Anyone who drives these days gets sticker shock upon arriving into the gas station. In recent days in the DC area the average price I’ve seen is well over $3.50. Many analysts predict that when the summer driving season hits in full force we’re likely to see an average price of at least $4 a gallon. These prices are a dramatic increase from the 1999 price which, in today’s dollars, averaged around $1.25 - the lowest point of the past 30 or so years. The truth is that the price of gasoline has fluctuated greatly over the years and if measured in inflation adjusted dollars, we are now reaching the high point of the early 80s right after the start of the Iran-Iraq war.
So, what is the government to do? Well, considering that we’re in full flung political campaign mode these days, our presidential candidates certainly have something to say about this infringement on the American way of life! John McCain jumped out front and center and proclaimed his support of a gas tax holiday to provide relief to American car drivers during the summer driving season. Hillary Clinton jumped on board and expressed her support. Obama called this for what it is – a scheme. Clinton then criticized Obama for being for a gas tax holiday when he was a state senator and being against it as a presidential candidate. Even the White House has been skeptical of such quick fixes. The NY Times reported that President Bush’s spokeswoman essentially sided with Mr. Obama in saying that tax holidays and new levies on oil companies would not address the long-term problems of dependence on foreign oil. This is certainly an interesing bipartisan debate: Clinton and McCain v Obama and Bush.
The truth of the matter is that a gas tax holiday will offer little relief to consumers and actually serves to perpetuate the very problem we’re seeking to solve. Clinton and McCain both got this one wrong. A gas tax holiday would lower the cost of gasoline, thereby encouraging consumer to buy more of it. A recent analysis by the Washington Post predicted that consumers would actually see little benefit from a gas tax holiday and oil companies would be the real winners. Right now the true cost of gasoline that takes into account national security and environmental costs is much higher than the price actually reflected at the pump. The 18.4 cent/gallon gasoline tax is an effort towards correcting for this externality, but it is really just a drop in the bucket. Most experts admit that this idea really is a loser, but it doesn’t stop politicians from trying to win easy political points.

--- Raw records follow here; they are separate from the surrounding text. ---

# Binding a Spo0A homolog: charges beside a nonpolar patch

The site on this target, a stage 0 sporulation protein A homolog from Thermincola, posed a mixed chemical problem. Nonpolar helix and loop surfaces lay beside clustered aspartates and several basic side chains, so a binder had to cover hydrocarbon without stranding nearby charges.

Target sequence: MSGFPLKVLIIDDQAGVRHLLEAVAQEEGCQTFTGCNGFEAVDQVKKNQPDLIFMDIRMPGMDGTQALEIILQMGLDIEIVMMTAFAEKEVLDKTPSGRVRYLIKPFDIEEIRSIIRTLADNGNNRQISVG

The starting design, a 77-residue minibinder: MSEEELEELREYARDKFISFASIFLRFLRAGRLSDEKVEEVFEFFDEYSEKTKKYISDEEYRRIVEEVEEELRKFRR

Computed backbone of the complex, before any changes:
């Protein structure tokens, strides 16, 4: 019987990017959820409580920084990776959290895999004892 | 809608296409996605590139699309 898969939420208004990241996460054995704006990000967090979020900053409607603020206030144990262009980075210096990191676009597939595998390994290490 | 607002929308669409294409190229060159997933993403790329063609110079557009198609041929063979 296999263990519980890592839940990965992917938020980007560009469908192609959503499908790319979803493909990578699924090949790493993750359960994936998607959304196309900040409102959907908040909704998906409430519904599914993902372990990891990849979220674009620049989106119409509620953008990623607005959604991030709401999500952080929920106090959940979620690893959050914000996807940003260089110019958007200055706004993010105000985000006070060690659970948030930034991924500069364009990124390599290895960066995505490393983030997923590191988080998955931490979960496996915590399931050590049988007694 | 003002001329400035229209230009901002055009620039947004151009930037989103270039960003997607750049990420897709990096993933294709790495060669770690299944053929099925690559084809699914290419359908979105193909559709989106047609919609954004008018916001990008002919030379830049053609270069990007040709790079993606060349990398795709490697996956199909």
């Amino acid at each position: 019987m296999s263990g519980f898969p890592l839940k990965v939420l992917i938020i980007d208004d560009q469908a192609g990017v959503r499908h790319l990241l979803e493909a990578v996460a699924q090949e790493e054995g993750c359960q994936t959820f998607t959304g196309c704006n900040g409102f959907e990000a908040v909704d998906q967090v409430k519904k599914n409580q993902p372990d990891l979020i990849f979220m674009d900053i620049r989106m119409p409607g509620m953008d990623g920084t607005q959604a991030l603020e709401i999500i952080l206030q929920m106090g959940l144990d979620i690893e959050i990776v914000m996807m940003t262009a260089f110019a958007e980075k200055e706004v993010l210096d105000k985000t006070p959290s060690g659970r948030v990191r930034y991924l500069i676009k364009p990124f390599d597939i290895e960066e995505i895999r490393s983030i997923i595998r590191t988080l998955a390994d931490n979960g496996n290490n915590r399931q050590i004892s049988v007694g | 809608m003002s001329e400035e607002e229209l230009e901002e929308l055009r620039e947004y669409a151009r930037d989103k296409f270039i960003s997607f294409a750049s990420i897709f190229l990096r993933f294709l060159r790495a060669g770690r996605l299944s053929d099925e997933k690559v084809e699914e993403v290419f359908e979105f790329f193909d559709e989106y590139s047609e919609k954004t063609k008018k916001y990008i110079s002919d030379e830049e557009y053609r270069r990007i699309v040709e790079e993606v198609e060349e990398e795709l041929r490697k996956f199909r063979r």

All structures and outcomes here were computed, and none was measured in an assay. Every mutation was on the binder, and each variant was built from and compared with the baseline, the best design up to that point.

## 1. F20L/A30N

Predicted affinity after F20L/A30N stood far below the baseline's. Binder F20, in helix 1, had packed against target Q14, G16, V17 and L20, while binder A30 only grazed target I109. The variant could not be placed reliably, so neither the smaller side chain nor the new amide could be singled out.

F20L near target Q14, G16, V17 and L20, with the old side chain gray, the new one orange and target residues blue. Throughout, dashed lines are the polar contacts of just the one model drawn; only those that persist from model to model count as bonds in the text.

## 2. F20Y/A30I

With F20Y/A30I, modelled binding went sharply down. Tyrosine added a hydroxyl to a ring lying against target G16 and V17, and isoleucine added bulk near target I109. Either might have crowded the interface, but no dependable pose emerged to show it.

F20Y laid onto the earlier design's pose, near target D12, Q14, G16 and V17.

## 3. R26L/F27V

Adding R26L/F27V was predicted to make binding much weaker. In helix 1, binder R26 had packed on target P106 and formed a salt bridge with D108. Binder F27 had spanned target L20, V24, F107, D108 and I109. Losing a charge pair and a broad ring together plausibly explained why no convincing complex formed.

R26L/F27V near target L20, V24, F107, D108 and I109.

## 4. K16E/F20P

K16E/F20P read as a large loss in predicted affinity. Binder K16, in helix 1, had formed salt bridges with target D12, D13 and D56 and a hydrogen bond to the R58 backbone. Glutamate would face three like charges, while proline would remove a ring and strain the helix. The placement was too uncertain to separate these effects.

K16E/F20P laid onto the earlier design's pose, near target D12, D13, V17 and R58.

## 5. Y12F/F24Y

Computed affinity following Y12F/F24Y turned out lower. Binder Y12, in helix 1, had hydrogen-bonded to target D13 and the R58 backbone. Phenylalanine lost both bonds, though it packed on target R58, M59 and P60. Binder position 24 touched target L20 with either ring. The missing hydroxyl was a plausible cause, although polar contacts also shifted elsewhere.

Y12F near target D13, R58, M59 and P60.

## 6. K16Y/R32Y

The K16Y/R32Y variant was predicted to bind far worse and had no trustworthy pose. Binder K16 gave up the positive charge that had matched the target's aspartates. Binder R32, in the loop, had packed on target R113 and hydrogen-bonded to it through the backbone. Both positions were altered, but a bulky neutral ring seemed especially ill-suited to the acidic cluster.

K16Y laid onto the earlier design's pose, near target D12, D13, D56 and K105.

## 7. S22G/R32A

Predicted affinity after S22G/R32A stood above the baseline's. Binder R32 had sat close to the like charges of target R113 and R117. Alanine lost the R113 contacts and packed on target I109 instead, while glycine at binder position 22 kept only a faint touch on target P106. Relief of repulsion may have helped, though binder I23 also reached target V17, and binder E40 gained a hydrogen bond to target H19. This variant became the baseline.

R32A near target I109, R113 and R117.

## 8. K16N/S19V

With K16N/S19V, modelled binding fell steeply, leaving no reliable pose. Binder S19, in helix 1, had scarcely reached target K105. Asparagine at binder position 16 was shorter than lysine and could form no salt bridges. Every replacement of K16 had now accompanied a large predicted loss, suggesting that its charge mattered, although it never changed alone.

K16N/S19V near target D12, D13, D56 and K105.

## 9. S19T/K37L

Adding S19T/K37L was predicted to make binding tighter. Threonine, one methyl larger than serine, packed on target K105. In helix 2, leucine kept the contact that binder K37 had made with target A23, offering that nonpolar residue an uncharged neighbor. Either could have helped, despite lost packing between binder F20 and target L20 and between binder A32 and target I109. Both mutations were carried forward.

I actually heard an interesting idea by Paul Roberts, the author of the “The End of Oil” in his criticism of McCain’s gas tax holiday idea. Roberts suggested that although there’s very little we can do in the short run to lower the cost of gasoline, one intervention that could actually bring some benefit would be addressing the problem of tire underinflation. Yes, I know it sounds ridiculous to say that just pumping up our tires could be a more appropriate remedy to the high cost of fuel, but if you look at the numbers, it actually makes sense.

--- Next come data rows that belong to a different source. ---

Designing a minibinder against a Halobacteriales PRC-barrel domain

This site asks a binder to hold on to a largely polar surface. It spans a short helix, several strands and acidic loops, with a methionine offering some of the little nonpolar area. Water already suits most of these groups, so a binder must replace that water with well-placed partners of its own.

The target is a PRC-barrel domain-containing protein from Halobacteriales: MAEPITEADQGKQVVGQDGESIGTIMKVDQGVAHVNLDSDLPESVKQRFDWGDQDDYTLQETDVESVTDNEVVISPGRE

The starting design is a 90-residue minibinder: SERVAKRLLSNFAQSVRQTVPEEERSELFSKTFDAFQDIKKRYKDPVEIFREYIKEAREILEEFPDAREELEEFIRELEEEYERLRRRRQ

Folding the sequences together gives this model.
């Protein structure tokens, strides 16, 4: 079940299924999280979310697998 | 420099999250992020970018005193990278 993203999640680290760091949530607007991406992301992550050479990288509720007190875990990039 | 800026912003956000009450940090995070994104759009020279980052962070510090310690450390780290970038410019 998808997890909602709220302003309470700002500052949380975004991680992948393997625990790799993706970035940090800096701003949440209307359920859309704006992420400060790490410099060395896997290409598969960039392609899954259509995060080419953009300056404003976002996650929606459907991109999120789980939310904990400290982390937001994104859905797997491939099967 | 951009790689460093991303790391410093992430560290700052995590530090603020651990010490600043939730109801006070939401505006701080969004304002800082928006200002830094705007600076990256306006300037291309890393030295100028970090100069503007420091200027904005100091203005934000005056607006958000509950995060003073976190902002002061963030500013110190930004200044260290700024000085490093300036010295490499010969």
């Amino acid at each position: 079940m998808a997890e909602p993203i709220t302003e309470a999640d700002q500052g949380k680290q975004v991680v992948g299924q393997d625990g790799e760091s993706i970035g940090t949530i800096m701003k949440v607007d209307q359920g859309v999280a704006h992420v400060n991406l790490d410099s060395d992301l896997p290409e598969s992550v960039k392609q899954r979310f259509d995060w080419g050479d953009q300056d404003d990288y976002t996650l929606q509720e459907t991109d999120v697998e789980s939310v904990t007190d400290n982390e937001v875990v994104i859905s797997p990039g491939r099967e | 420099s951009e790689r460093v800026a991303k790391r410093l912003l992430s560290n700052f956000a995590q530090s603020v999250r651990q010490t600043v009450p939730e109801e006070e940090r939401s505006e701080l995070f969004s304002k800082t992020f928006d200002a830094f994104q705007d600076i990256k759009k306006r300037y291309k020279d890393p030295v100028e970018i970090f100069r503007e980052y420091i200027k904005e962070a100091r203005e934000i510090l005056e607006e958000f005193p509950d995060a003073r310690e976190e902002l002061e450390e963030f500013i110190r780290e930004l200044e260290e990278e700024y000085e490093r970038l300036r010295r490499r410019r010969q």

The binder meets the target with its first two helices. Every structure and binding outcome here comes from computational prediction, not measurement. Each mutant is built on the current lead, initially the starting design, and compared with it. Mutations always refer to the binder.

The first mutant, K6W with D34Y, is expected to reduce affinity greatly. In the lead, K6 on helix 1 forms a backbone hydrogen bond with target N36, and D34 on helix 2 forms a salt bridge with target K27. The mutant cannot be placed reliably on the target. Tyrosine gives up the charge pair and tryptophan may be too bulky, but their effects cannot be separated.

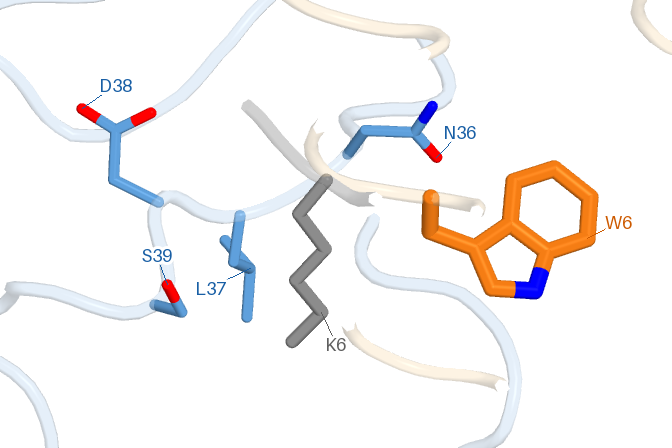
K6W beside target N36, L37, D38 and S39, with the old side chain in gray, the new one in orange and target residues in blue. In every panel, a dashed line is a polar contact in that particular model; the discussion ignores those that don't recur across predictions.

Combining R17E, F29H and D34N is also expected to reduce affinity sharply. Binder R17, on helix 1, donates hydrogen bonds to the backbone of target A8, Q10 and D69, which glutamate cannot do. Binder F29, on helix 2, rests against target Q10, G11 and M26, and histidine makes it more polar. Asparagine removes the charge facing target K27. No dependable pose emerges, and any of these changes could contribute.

The proposed gas tax holiday by Senators McCain and Clinton would save Americans about 5% on each gallon of gas in the short run. That’s not a dramatic savings. Let’s compare that now to the potential savings that could be derived from proper tire inflation. The GAO found that one quarter of all cars on the road have tires that are underinflated by at least 8 psi. Running a car with tires that are 20% underinflated (5-7 psi) can increase fuel consumption by 10%. It seems that simply ensuring that our tires are properly inflated has the potential to decrease fuel consumption. The U.S. Energy Department has reported that every pound per square inch of tire underinflation wastes 4 million gallons of gas daily in the U.S. It’s also about safety. The GAO estimated that in 1999, underinflated tires caused 247 deaths and 3 million injuries.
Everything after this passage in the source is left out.